Data supplied:
§ §

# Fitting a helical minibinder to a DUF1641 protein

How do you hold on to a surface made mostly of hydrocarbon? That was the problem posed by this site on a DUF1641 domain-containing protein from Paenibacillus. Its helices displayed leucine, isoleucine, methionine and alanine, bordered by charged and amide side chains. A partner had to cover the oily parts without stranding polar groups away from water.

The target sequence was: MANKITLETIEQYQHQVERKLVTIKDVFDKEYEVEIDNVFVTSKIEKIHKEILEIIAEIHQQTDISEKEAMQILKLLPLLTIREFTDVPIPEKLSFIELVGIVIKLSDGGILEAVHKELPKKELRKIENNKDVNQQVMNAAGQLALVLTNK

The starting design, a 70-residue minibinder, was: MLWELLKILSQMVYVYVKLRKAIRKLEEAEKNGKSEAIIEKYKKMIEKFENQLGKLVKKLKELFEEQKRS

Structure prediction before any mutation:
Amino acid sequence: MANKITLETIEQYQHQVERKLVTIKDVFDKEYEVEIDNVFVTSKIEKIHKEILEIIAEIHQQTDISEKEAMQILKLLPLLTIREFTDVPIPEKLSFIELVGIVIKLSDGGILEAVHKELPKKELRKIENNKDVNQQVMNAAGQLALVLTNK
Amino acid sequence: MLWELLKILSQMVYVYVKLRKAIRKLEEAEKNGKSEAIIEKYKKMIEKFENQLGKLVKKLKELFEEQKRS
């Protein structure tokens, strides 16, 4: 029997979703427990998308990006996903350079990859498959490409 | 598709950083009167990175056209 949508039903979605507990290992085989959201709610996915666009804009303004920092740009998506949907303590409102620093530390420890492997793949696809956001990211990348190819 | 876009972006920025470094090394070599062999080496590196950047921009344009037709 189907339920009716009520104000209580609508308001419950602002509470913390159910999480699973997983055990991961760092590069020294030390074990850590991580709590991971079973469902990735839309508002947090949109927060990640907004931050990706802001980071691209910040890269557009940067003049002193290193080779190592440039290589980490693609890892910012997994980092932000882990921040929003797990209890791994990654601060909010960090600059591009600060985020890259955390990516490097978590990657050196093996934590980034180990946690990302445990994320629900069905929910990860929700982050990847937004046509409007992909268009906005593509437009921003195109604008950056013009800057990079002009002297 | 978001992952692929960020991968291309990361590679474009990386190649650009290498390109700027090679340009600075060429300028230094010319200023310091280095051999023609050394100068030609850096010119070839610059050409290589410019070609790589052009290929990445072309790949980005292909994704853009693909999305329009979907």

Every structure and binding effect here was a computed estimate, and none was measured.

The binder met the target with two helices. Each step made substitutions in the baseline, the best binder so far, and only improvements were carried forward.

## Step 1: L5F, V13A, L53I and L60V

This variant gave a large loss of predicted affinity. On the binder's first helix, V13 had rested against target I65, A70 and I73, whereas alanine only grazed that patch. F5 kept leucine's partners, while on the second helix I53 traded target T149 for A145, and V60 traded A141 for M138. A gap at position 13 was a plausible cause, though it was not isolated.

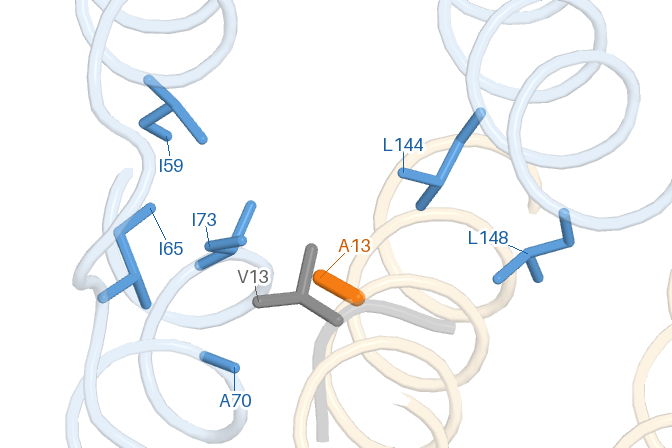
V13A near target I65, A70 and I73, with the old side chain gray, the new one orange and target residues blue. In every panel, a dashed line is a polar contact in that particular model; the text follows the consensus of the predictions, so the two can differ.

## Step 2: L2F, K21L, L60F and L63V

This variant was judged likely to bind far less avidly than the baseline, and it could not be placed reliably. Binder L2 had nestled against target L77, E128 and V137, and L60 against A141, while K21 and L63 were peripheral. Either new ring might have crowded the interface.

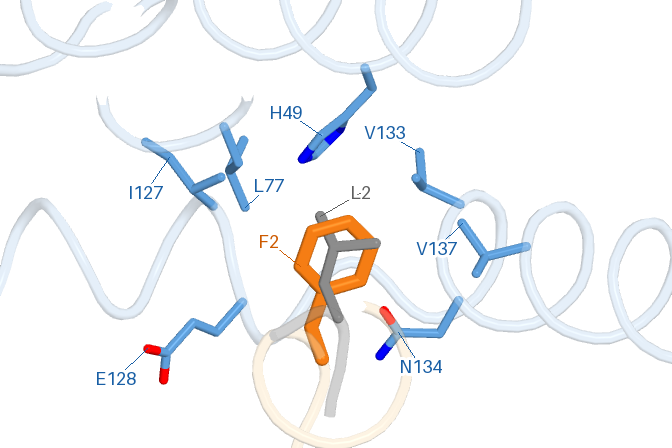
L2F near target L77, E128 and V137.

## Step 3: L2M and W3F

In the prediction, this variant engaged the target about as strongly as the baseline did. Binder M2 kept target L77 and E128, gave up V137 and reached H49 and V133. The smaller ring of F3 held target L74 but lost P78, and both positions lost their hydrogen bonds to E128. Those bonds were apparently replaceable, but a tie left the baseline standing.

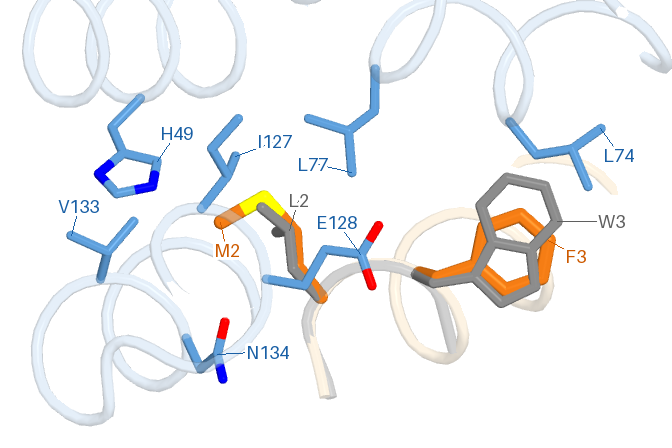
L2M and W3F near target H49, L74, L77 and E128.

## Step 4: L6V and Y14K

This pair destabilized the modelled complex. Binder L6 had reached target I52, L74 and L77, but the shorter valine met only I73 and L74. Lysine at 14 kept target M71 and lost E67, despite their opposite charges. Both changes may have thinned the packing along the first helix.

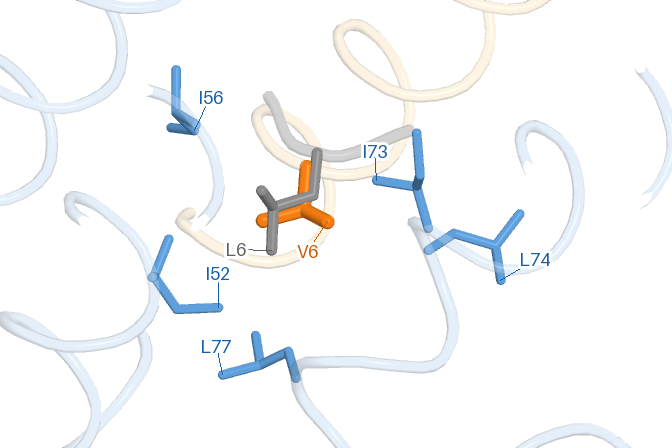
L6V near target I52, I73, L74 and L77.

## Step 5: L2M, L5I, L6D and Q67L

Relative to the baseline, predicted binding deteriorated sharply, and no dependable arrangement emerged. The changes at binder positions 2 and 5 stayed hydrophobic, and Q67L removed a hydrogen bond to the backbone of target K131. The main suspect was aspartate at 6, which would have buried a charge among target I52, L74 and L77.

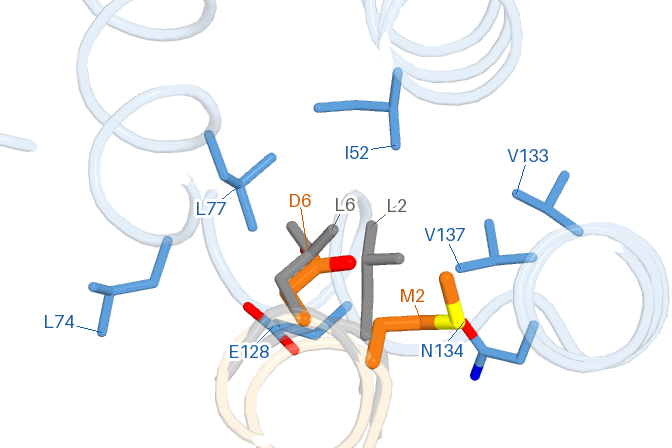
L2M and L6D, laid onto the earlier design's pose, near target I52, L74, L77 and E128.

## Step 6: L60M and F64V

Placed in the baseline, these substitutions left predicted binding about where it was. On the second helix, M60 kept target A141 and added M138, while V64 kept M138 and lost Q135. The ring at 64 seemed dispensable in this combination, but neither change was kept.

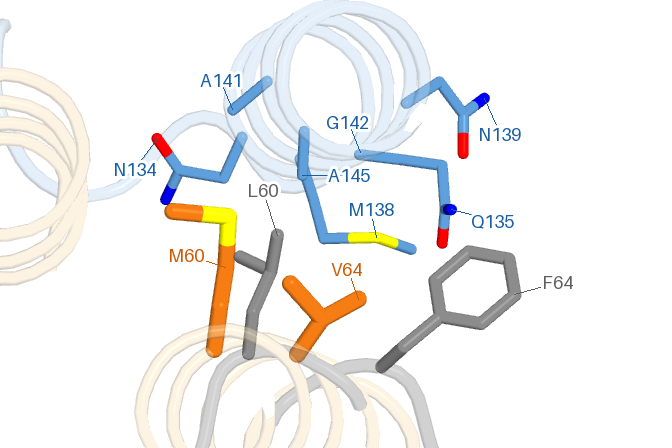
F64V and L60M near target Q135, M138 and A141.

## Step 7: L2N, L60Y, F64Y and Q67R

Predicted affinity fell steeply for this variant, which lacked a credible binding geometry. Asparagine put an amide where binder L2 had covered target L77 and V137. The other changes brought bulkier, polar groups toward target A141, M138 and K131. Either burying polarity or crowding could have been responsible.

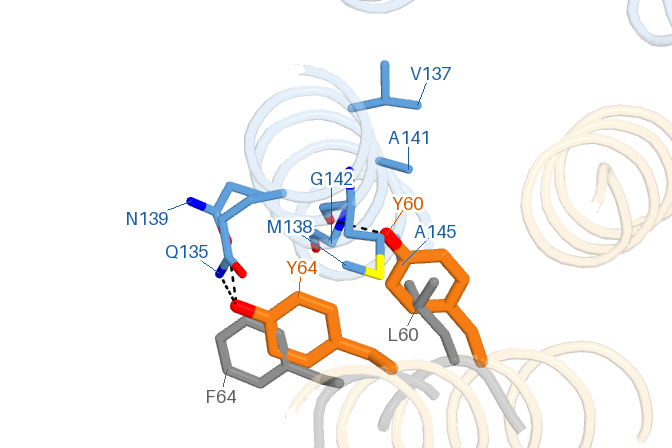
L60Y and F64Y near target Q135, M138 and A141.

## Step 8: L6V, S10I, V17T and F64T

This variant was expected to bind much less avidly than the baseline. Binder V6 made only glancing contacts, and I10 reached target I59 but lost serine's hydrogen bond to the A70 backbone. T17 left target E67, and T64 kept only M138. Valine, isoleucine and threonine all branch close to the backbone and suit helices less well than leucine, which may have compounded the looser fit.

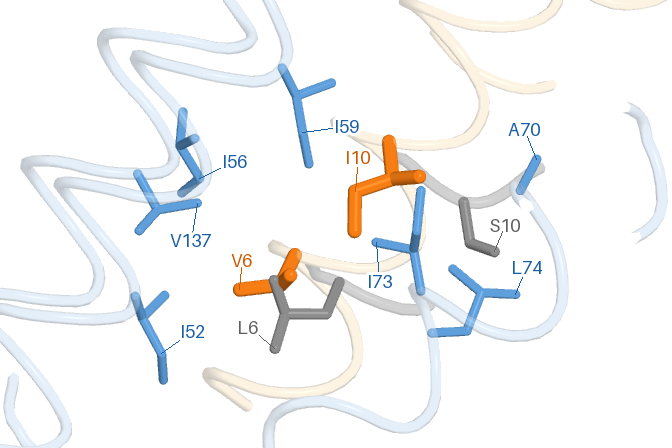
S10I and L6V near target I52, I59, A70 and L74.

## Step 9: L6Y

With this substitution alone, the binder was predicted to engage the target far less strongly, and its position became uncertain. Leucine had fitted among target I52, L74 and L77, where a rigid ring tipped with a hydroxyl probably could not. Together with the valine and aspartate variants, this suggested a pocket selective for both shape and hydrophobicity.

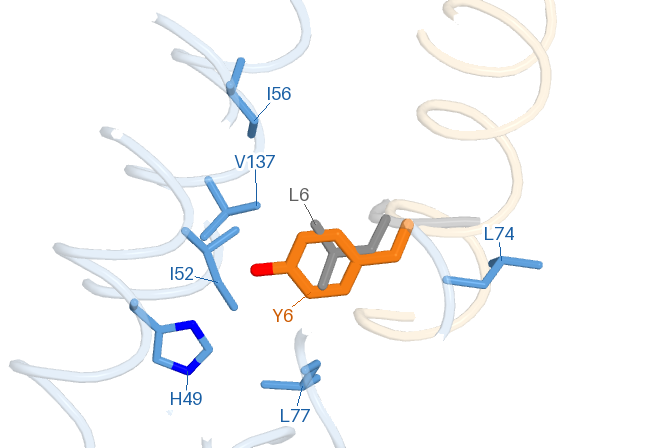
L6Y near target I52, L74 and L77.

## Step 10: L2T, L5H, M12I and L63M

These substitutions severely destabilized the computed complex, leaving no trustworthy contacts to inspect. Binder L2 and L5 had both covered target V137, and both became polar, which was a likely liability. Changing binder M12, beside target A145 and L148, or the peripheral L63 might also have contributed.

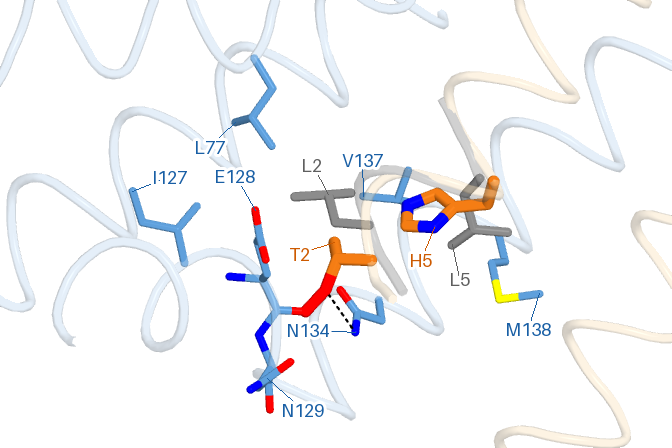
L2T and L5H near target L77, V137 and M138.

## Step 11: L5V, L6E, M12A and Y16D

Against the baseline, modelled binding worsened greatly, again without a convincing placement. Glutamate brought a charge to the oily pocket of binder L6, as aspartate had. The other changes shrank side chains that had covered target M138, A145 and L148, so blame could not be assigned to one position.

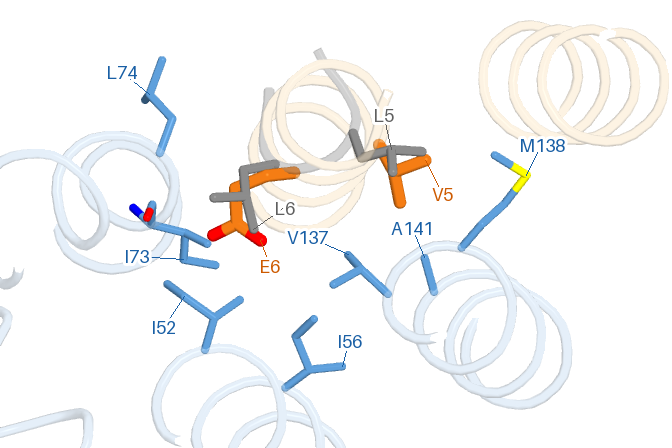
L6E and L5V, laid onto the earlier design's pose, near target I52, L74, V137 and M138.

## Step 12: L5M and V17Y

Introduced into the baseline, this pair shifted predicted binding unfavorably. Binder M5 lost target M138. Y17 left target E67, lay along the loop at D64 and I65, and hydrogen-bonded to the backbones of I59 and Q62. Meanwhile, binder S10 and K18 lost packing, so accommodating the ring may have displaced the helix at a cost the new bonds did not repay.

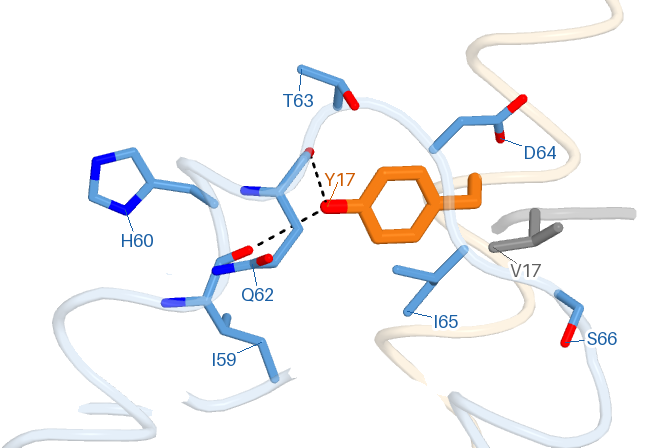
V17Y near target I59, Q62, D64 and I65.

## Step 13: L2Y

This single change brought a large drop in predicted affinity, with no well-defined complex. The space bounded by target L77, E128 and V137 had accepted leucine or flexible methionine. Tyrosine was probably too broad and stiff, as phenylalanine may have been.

§ §

Your instructions:
When you print the entries, keep every line exactly as it is and drop the pictures.

Answer to the exercise:
# Fitting a helical minibinder to a DUF1641 protein

How do you hold on to a surface made mostly of hydrocarbon? That was the problem posed by this site on a DUF1641 domain-containing protein from Paenibacillus. Its helices displayed leucine, isoleucine, methionine and alanine, bordered by charged and amide side chains. A partner had to cover the oily parts without stranding polar groups away from water.

The target sequence was: MANKITLETIEQYQHQVERKLVTIKDVFDKEYEVEIDNVFVTSKIEKIHKEILEIIAEIHQQTDISEKEAMQILKLLPLLTIREFTDVPIPEKLSFIELVGIVIKLSDGGILEAVHKELPKKELRKIENNKDVNQQVMNAAGQLALVLTNK

The starting design, a 70-residue minibinder, was: MLWELLKILSQMVYVYVKLRKAIRKLEEAEKNGKSEAIIEKYKKMIEKFENQLGKLVKKLKELFEEQKRS

Structure prediction before any mutation:
Amino acid sequence: MANKITLETIEQYQHQVERKLVTIKDVFDKEYEVEIDNVFVTSKIEKIHKEILEIIAEIHQQTDISEKEAMQILKLLPLLTIREFTDVPIPEKLSFIELVGIVIKLSDGGILEAVHKELPKKELRKIENNKDVNQQVMNAAGQLALVLTNK
Amino acid sequence: MLWELLKILSQMVYVYVKLRKAIRKLEEAEKNGKSEAIIEKYKKMIEKFENQLGKLVKKLKELFEEQKRS
């Protein structure tokens, strides 16, 4: 029997979703427990998308990006996903350079990859498959490409 | 598709950083009167990175056209 949508039903979605507990290992085989959201709610996915666009804009303004920092740009998506949907303590409102620093530390420890492997793949696809956001990211990348190819 | 876009972006920025470094090394070599062999080496590196950047921009344009037709 189907339920009716009520104000209580609508308001419950602002509470913390159910999480699973997983055990991961760092590069020294030390074990850590991580709590991971079973469902990735839309508002947090949109927060990640907004931050990706802001980071691209910040890269557009940067003049002193290193080779190592440039290589980490693609890892910012997994980092932000882990921040929003797990209890791994990654601060909010960090600059591009600060985020890259955390990516490097978590990657050196093996934590980034180990946690990302445990994320629900069905929910990860929700982050990847937004046509409007992909268009906005593509437009921003195109604008950056013009800057990079002009002297 | 978001992952692929960020991968291309990361590679474009990386190649650009290498390109700027090679340009600075060429300028230094010319200023310091280095051999023609050394100068030609850096010119070839610059050409290589410019070609790589052009290929990445072309790949980005292909994704853009693909999305329009979907």

Every structure and binding effect here was a computed estimate, and none was measured.

The binder met the target with two helices. Each step made substitutions in the baseline, the best binder so far, and only improvements were carried forward.

## Step 1: L5F, V13A, L53I and L60V

This variant gave a large loss of predicted affinity. On the binder's first helix, V13 had rested against target I65, A70 and I73, whereas alanine only grazed that patch. F5 kept leucine's partners, while on the second helix I53 traded target T149 for A145, and V60 traded A141 for M138. A gap at position 13 was a plausible cause, though it was not isolated.

V13A near target I65, A70 and I73, with the old side chain gray, the new one orange and target residues blue. In every panel, a dashed line is a polar contact in that particular model; the text follows the consensus of the predictions, so the two can differ.

## Step 2: L2F, K21L, L60F and L63V

This variant was judged likely to bind far less avidly than the baseline, and it could not be placed reliably. Binder L2 had nestled against target L77, E128 and V137, and L60 against A141, while K21 and L63 were peripheral. Either new ring might have crowded the interface.

L2F near target L77, E128 and V137.

## Step 3: L2M and W3F

In the prediction, this variant engaged the target about as strongly as the baseline did. Binder M2 kept target L77 and E128, gave up V137 and reached H49 and V133. The smaller ring of F3 held target L74 but lost P78, and both positions lost their hydrogen bonds to E128. Those bonds were apparently replaceable, but a tie left the baseline standing.

L2M and W3F near target H49, L74, L77 and E128.

## Step 4: L6V and Y14K

This pair destabilized the modelled complex. Binder L6 had reached target I52, L74 and L77, but the shorter valine met only I73 and L74. Lysine at 14 kept target M71 and lost E67, despite their opposite charges. Both changes may have thinned the packing along the first helix.

L6V near target I52, I73, L74 and L77.

## Step 5: L2M, L5I, L6D and Q67L

Relative to the baseline, predicted binding deteriorated sharply, and no dependable arrangement emerged. The changes at binder positions 2 and 5 stayed hydrophobic, and Q67L removed a hydrogen bond to the backbone of target K131. The main suspect was aspartate at 6, which would have buried a charge among target I52, L74 and L77.

L2M and L6D, laid onto the earlier design's pose, near target I52, L74, L77 and E128.

## Step 6: L60M and F64V

Placed in the baseline, these substitutions left predicted binding about where it was. On the second helix, M60 kept target A141 and added M138, while V64 kept M138 and lost Q135. The ring at 64 seemed dispensable in this combination, but neither change was kept.

F64V and L60M near target Q135, M138 and A141.

## Step 7: L2N, L60Y, F64Y and Q67R

Predicted affinity fell steeply for this variant, which lacked a credible binding geometry. Asparagine put an amide where binder L2 had covered target L77 and V137. The other changes brought bulkier, polar groups toward target A141, M138 and K131. Either burying polarity or crowding could have been responsible.

L60Y and F64Y near target Q135, M138 and A141.

## Step 8: L6V, S10I, V17T and F64T

This variant was expected to bind much less avidly than the baseline. Binder V6 made only glancing contacts, and I10 reached target I59 but lost serine's hydrogen bond to the A70 backbone. T17 left target E67, and T64 kept only M138. Valine, isoleucine and threonine all branch close to the backbone and suit helices less well than leucine, which may have compounded the looser fit.

S10I and L6V near target I52, I59, A70 and L74.

## Step 9: L6Y

With this substitution alone, the binder was predicted to engage the target far less strongly, and its position became uncertain. Leucine had fitted among target I52, L74 and L77, where a rigid ring tipped with a hydroxyl probably could not. Together with the valine and aspartate variants, this suggested a pocket selective for both shape and hydrophobicity.

L6Y near target I52, L74 and L77.

## Step 10: L2T, L5H, M12I and L63M

These substitutions severely destabilized the computed complex, leaving no trustworthy contacts to inspect. Binder L2 and L5 had both covered target V137, and both became polar, which was a likely liability. Changing binder M12, beside target A145 and L148, or the peripheral L63 might also have contributed.

L2T and L5H near target L77, V137 and M138.

## Step 11: L5V, L6E, M12A and Y16D

Against the baseline, modelled binding worsened greatly, again without a convincing placement. Glutamate brought a charge to the oily pocket of binder L6, as aspartate had. The other changes shrank side chains that had covered target M138, A145 and L148, so blame could not be assigned to one position.

L6E and L5V, laid onto the earlier design's pose, near target I52, L74, V137 and M138.

## Step 12: L5M and V17Y

Introduced into the baseline, this pair shifted predicted binding unfavorably. Binder M5 lost target M138. Y17 left target E67, lay along the loop at D64 and I65, and hydrogen-bonded to the backbones of I59 and Q62. Meanwhile, binder S10 and K18 lost packing, so accommodating the ring may have displaced the helix at a cost the new bonds did not repay.

V17Y near target I59, Q62, D64 and I65.

## Step 13: L2Y

This single change brought a large drop in predicted affinity, with no well-defined complex. The space bounded by target L77, E128 and V137 had accepted leucine or flexible methionine. Tyrosine was probably too broad and stiff, as phenylalanine may have been.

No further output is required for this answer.